### Information supplied
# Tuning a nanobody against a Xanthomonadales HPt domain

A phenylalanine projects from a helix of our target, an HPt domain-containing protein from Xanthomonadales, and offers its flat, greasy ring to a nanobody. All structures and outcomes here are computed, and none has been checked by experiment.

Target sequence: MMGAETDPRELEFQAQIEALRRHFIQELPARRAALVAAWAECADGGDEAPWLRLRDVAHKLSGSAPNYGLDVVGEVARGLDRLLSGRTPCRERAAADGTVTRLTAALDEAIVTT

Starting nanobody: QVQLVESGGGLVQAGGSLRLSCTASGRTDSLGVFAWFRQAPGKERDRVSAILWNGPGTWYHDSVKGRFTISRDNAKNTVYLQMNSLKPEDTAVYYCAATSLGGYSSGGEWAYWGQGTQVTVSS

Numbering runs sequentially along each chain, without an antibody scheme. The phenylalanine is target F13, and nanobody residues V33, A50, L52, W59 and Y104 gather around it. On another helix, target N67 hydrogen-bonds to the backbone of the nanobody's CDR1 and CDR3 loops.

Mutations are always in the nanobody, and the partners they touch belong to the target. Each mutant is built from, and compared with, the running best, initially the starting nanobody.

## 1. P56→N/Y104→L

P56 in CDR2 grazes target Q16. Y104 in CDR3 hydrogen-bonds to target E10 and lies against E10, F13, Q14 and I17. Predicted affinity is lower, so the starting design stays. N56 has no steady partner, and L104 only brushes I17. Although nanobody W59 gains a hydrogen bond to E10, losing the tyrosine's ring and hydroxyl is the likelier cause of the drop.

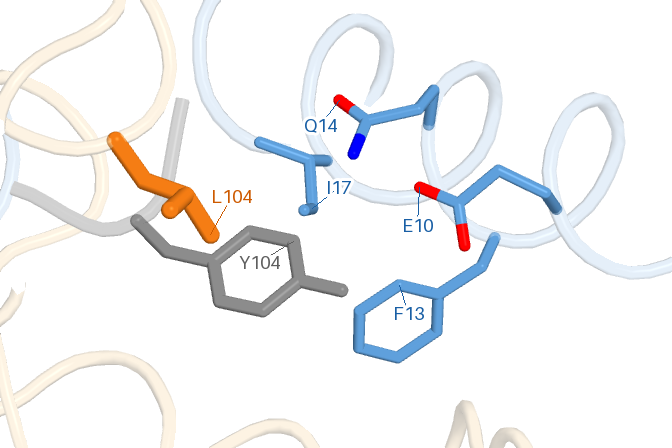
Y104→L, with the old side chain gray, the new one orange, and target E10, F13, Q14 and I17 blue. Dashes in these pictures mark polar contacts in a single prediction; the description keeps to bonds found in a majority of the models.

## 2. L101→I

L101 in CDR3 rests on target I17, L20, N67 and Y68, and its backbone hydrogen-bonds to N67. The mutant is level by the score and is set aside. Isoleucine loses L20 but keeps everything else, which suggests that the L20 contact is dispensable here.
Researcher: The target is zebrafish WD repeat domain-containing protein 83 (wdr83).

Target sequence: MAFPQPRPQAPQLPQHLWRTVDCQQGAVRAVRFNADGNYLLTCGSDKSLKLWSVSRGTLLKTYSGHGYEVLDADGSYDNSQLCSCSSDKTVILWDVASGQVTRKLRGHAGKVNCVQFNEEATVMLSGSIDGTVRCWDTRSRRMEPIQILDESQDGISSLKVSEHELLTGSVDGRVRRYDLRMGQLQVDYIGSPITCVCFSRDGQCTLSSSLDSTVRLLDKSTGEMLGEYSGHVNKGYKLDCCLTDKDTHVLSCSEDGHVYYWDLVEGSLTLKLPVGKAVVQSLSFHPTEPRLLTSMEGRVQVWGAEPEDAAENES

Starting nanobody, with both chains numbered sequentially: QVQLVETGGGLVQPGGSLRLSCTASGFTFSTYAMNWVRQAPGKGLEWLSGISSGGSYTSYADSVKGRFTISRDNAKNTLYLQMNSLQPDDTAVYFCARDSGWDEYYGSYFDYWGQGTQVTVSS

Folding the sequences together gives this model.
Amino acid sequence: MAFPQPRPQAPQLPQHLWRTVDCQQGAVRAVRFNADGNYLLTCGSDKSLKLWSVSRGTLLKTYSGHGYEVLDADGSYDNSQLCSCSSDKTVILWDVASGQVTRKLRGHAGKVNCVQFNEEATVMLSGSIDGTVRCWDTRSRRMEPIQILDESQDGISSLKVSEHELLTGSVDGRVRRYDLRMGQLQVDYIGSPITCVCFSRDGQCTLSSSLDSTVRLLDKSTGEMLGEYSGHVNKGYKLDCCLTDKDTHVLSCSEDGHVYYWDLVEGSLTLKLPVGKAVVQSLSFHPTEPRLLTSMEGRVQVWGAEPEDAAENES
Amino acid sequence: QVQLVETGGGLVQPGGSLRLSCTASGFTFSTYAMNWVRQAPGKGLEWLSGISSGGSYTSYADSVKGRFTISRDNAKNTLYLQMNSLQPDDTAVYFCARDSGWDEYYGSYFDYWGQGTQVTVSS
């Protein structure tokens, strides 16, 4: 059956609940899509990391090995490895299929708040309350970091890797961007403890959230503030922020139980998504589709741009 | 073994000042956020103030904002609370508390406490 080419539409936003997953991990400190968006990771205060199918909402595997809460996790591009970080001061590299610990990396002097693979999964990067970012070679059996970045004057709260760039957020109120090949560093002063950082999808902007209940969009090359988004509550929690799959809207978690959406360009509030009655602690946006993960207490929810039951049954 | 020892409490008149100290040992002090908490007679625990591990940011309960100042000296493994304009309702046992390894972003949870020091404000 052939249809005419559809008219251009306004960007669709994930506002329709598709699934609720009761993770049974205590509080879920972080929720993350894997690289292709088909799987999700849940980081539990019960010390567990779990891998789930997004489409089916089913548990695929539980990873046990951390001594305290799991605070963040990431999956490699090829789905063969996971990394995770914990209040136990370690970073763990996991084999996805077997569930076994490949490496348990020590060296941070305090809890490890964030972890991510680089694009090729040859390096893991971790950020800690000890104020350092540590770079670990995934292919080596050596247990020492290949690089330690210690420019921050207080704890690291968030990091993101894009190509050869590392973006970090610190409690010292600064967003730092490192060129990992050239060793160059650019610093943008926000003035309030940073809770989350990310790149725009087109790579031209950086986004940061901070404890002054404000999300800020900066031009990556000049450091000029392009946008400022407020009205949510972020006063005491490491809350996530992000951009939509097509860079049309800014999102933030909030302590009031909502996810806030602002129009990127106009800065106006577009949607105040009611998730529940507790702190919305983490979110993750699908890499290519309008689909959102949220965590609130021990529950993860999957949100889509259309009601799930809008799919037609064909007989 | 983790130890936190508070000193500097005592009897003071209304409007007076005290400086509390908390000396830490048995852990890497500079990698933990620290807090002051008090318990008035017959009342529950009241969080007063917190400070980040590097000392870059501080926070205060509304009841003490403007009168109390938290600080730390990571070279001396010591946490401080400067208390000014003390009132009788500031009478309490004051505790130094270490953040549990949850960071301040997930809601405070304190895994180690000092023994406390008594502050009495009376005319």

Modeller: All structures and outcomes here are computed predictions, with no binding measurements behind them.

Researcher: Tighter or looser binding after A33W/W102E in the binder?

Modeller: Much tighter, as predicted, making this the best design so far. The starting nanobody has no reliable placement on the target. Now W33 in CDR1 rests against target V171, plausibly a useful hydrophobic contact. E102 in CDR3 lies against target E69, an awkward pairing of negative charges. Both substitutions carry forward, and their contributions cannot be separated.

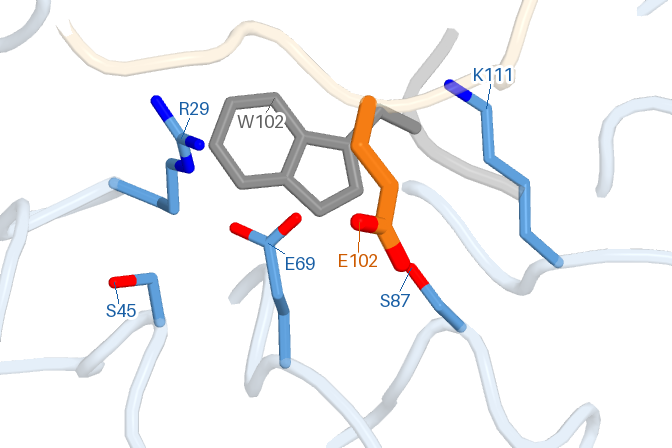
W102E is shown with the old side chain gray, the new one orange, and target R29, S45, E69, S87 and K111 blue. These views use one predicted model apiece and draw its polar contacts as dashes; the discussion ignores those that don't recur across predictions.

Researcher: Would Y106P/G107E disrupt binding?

### Description of the task
All lines from the one containing "Modeller: Much tighter, as" to the last line of the records above, both included, need to be repeated word for word; omit the pictures.

### Written reply
Modeller: Much tighter, as predicted, making this the best design so far. The starting nanobody has no reliable placement on the target. Now W33 in CDR1 rests against target V171, plausibly a useful hydrophobic contact. E102 in CDR3 lies against target E69, an awkward pairing of negative charges. Both substitutions carry forward, and their contributions cannot be separated.

W102E is shown with the old side chain gray, the new one orange, and target R29, S45, E69, S87 and K111 blue. These views use one predicted model apiece and draw its polar contacts as dashes; the discussion ignores those that don't recur across predictions.

Researcher: Would Y106P/G107E disrupt binding?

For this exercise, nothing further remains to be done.